Mindfulness takes some effort to achieve the ability to become mindful. Some of us are so busy, we don’t seem to find or make the time to practice! But is mindfulness a panacea, or the perfect modern therapy?

In many cases mindfulness could be re-labelled as mind-FULL-ness. Instead of feeling a sense of presence, a feeling of guilt pervades. You can’t find time to practice, or a feeling of guilt if you believe you haven’t performed it as well as you could or feel you should. After constant practice you think you are ‘doing it wrong’ because you are not experiencing the desired results.

Mindfulness doesn’t do what you assumed it was designed to do. Presence has now been replaced with stress or even distress. This clearly has the opposite effect of its intentions which can exacerbate the chaos, adding more worries to the list.

There is good evidence that doing nothing is more than OK – it is great for you. According to Manfred Kets de Vries, Clinical Professor of Leadership Development,

“… doing nothing can be invaluable to the creative process. In our present networked society, introspection and reflection have become lost arts. Instead, we are at risk of becoming victims of informational overload. The balance between activity and inactivity has become seriously out of sync. However, doing nothing is a great way to induce states of mind that nurture our imagination. Slacking off may be the best thing we can do for our mental health.

Seemingly inactive states of mind can be an incubation period for future bursts of creativity. Keeping busy can be a very effective defence mechanism for warding off disturbing thoughts and feelings. But by resorting to manic-like behaviour we suppress the truth of our feelings and concerns, consciously or unconsciously avoiding periods of uninterrupted, freely associative thoughts. Yet unconscious thought processes can generate novel ideas and solutions more effectively than a conscious focus on problem solving.”

Mindfulness human being

Mindfulness can also enhance attentiveness, something that Psychology Professor David Strayer of the University of Utah describes as the Holy Grail. Doing too much can disrupt your focus and attention.

“Attention is the holy grail,” Mr. Strayer says. “Everything that you’re conscious of, everything you let in, everything you remember and you forget, depends on it.”

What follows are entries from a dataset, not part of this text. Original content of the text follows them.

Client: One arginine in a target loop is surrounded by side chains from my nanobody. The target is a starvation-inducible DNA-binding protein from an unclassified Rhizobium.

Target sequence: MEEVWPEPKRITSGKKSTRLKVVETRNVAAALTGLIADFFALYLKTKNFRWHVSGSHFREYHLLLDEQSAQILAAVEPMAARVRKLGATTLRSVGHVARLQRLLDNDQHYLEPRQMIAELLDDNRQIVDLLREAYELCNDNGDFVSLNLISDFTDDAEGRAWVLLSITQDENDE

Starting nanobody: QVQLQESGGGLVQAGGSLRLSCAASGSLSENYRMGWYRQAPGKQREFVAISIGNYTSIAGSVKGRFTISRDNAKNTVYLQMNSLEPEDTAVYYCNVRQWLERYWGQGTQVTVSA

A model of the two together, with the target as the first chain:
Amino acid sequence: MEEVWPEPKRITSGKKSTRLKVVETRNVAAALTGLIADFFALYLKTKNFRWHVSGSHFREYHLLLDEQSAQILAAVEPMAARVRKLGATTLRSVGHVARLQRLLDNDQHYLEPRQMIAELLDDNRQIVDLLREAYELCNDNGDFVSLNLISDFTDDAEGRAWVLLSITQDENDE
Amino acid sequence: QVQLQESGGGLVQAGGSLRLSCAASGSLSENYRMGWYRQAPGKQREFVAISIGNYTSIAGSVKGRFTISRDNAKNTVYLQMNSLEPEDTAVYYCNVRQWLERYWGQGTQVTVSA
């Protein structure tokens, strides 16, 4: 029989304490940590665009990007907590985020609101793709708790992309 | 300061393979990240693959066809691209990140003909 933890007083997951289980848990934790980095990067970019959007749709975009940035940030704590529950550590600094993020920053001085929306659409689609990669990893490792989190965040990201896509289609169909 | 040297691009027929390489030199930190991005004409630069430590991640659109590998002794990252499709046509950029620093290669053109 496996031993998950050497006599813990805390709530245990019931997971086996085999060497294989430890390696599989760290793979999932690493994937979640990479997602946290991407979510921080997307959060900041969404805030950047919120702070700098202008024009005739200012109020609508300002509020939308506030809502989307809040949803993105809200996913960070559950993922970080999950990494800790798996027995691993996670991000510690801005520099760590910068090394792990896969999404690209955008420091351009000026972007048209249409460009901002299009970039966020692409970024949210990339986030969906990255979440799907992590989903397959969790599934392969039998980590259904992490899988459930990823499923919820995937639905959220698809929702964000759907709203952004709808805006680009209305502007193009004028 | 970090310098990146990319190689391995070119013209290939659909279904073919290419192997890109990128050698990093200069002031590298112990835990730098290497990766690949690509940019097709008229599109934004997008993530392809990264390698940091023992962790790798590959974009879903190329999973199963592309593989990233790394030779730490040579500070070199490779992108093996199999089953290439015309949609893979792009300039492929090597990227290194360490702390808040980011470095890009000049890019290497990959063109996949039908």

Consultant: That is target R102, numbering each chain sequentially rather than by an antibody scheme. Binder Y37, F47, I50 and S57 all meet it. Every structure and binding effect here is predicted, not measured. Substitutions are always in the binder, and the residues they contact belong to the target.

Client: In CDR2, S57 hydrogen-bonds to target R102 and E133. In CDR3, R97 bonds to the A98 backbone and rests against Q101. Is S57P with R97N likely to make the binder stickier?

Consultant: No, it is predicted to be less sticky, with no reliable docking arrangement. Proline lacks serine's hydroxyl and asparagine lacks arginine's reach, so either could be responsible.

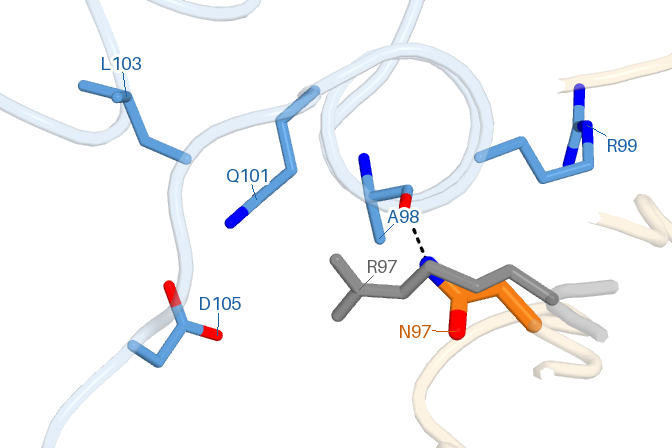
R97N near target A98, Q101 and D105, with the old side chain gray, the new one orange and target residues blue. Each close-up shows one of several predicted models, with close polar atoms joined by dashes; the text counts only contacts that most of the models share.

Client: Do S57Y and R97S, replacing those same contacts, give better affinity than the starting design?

Professor Strayer says that understanding how attention works could help in the treatment of a host of maladies, like attention deficit disorder, schizophrenia and depression. And he says that on a day-to-day basis, too much digital stimulation can “take people who would be functioning O.K. and put them in a range where they’re not psychologically healthy.

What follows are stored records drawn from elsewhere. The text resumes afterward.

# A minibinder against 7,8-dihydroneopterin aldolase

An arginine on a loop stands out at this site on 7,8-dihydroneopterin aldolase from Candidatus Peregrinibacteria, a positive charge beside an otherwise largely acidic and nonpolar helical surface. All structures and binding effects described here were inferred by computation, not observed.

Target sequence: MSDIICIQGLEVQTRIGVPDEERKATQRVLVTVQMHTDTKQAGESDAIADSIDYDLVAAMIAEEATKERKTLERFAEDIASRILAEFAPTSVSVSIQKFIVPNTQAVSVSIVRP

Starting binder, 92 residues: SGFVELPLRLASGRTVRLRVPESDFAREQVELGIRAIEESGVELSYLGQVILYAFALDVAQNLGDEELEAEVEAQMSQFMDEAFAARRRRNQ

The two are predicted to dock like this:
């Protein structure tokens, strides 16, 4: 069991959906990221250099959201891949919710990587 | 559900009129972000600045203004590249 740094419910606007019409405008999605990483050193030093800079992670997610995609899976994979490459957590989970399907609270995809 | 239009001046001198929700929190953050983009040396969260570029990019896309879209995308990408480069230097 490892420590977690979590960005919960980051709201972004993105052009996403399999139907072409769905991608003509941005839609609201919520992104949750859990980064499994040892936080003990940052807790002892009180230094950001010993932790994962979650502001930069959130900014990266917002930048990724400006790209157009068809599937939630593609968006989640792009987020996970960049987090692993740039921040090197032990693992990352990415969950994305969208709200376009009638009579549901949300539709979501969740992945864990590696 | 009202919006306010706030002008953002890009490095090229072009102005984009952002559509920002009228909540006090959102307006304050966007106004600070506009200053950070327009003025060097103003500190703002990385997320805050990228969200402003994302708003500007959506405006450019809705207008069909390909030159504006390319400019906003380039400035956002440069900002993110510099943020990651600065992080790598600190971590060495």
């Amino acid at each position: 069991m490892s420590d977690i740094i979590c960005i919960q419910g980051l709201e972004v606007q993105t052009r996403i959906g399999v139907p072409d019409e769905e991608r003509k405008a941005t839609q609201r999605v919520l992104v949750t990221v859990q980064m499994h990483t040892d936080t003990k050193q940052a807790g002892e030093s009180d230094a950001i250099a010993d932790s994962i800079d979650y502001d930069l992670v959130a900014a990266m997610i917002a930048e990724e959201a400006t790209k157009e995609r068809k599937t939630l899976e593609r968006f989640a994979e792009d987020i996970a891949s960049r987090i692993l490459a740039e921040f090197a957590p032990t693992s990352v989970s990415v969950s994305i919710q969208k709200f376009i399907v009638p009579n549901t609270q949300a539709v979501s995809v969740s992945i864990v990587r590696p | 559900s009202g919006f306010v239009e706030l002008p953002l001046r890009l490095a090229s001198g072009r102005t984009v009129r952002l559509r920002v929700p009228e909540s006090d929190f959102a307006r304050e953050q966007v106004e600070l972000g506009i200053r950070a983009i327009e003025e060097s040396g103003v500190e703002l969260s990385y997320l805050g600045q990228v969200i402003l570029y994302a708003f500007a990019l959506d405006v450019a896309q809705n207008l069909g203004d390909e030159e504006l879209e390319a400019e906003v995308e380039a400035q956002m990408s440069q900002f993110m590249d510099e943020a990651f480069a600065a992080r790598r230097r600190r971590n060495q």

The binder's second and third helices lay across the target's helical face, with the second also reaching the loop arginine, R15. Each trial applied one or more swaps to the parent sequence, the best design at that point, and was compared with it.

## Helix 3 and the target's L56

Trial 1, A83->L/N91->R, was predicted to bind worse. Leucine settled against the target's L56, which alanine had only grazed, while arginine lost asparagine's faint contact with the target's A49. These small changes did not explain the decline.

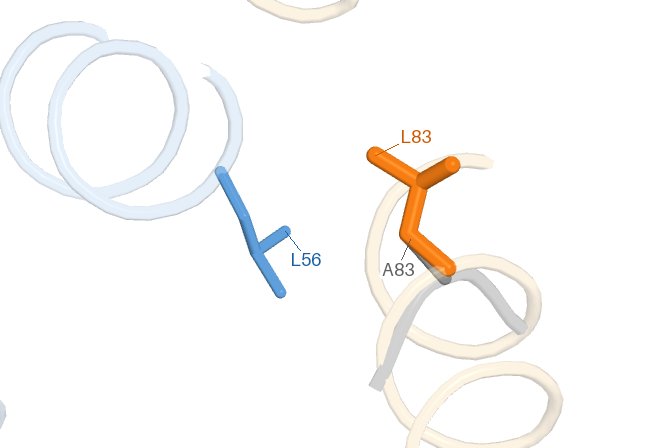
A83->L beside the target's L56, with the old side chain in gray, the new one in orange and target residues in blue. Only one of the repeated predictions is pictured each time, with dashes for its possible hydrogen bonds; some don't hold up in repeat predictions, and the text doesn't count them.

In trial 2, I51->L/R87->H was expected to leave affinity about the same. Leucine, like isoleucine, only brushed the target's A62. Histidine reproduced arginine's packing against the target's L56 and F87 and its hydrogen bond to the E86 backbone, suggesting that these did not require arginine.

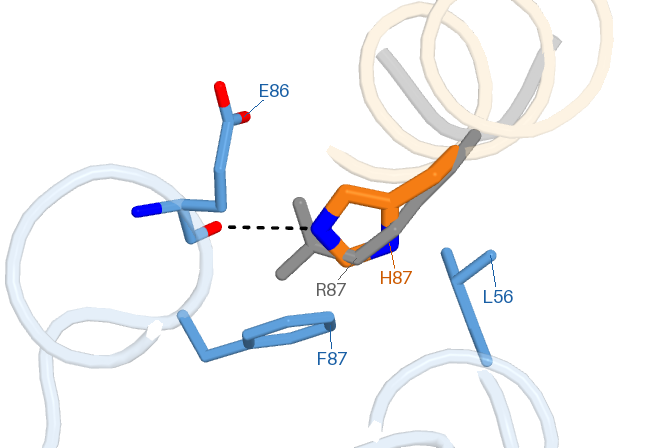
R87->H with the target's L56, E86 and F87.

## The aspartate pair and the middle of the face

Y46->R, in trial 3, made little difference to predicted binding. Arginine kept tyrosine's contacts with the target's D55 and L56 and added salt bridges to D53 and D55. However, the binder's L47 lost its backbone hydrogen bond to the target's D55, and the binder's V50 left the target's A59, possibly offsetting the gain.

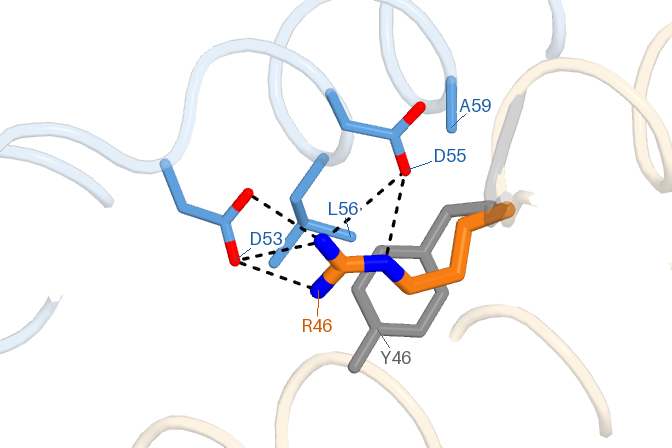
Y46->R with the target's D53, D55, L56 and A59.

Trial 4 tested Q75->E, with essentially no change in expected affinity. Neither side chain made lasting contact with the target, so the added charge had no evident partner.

So, mindfulness creates a healthy life. However, because of the potential negative impact of the practice of mindfulness as previously mentioned. Would it not be useful to find a quick way to revert to being? Simply existing, in that space we call nothing? Finding the space between, then, now and there, which I like to think of as the interrupt. The indifference, the nothingness.

Ask yourself are you a human being you are, or how much of a human doer you are? That is the question.